好調の要因はさまざまあるが、中でも大きなところはケガ人の復帰だ。特に三浦 颯太と大島 僚太の存在感は大きく、試合を重ねるごとに重要性が増している。
三浦は4月3日の第6節・横浜FM戦で左膝外側半月板を損傷。約3カ月半の離脱を経て柏戦で復帰すると、直近3試合で2アシストをマーク。チームの3連勝に直接的に貢献している。前でプレーするマルシーニョとの連係、武器の1つだと自負している走力もそうだが、攻撃性と左足から繰り出されるキックは群を抜いており、今節でも得点に関与できるかは注目だ。
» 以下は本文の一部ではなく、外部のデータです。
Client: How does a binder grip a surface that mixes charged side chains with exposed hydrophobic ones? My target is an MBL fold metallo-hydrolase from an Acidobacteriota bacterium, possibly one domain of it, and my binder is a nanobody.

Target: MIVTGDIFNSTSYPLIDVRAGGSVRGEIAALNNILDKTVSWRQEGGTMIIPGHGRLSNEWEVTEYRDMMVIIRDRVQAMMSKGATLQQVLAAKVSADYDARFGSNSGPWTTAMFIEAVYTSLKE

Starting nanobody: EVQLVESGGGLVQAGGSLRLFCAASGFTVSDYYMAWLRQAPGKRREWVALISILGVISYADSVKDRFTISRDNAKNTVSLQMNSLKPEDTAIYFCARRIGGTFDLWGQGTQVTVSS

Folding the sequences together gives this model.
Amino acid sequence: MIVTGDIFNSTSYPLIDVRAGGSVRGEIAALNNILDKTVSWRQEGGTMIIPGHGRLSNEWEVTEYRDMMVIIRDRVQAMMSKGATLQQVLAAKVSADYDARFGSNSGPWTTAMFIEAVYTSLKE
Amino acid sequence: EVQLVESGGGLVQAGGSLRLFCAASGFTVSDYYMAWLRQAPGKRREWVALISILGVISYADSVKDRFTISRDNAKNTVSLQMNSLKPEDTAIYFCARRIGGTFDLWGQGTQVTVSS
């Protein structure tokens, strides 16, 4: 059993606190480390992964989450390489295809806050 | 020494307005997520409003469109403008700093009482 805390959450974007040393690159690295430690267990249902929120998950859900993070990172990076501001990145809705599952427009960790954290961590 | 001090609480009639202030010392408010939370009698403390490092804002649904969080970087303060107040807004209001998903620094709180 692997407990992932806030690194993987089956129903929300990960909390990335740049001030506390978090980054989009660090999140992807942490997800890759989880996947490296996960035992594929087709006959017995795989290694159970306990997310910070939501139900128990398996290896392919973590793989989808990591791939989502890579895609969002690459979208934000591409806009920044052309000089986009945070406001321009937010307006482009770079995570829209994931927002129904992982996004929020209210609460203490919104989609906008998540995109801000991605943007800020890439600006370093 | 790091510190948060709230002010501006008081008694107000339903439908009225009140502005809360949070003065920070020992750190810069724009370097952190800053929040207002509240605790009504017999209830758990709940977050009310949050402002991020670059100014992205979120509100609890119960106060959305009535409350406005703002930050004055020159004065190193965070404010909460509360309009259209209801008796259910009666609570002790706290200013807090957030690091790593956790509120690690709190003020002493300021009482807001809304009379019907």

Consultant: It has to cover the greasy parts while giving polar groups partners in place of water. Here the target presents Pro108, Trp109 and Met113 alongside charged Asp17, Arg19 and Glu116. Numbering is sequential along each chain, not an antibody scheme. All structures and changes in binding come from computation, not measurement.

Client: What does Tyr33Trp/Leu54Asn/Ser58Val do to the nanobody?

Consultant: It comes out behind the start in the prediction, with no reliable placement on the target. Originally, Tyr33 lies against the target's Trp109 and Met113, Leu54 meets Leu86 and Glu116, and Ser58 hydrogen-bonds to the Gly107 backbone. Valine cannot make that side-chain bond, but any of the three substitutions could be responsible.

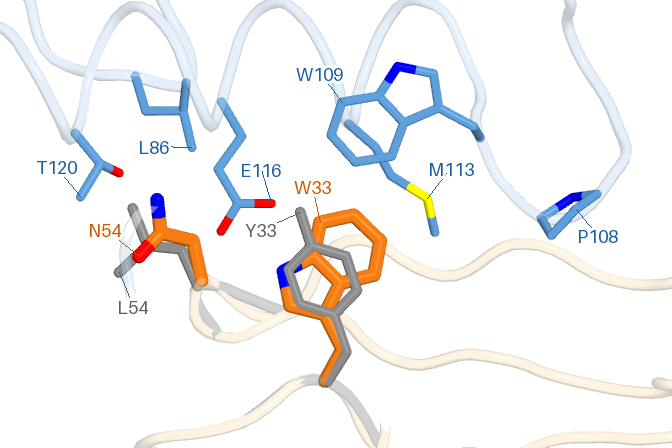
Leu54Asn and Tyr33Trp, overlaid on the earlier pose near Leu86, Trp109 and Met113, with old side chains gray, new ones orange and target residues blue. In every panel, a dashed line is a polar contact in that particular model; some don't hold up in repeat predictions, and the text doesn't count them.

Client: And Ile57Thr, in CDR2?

大島は昨年7月に右下腿三頭筋肉離れのケガを負って以降長らくピッチから遠ざかっていたものの、今年6月26日の第20節・湘南戦に途中出場して約1年ぶりに復帰。湘南戦を含めて7試合連続で出場している。復帰直後はコンディションや試合勘を上げている段階という印象もあったが、中断明けのここ2試合は圧倒的なパフォーマンスを発揮している。
ボランチに入り、攻撃をコントロール。ボールの受け方や出し方でテンポを変えることも含めて状況を的確に判断し、正確な技術で味方にパスを通す。彼が入ることで選手おのおのの負担が少しずつ軽くなっている印象もあり、これまで出場し続けていた選手たちも成長を重ねながら、大島の復帰でさらに躍動しているように見える。
その結果、前々節・神戸戦は相手2人が退場、前節・FC東京戦は前半に主導権を握られたという面はあったものの、ここ2試合は川崎Fらしい攻撃サッカーが復活の兆しを見せている。三浦や大島が復帰した川崎Fが横浜FM相手に主導権を握り、魅惑的なサッカーを展開できるか。
一方の横浜FMは中断前に指揮官交代があった中、8月3日に行われたJリーグインターナショナルシリーズ2024 powered by docomoではイングランド・プレミアリーグの強豪・ニューカッスルを2-0で下した。リーグ再開初戦となった前々節・札幌戦でも勝利し、リーグ3連勝と復調傾向にあったものの、前節は神戸に1-2で敗戦。ジョン ハッチンソン監督体制初の黒星となった。
それでも、取り戻しかけた攻撃サッカーを信じて進んでいくことに変わりはないだろう。攻撃サッカーを貫いた上で、勢いを増している川崎Fに勝利すれば自分たちを信じることができるはずだ。
2017年以降7シーズンのうち6回はどちらかが優勝するなど、両者は覇権を争ってきた。その間ともに攻撃サッカーで見る者を魅了してきた。どちらが主導権を握るのか、どちらがより得点を奪うのかという攻撃要素の強い戦いになるはずだ。
今季苦しんでいる時期もあった両者の勝点差は『1』ときっ抗した状況となっている。この試合に勝利すれば、ともに順位を上げる可能性がある。注目の“神奈川ダービー”を制すのはどちらだ。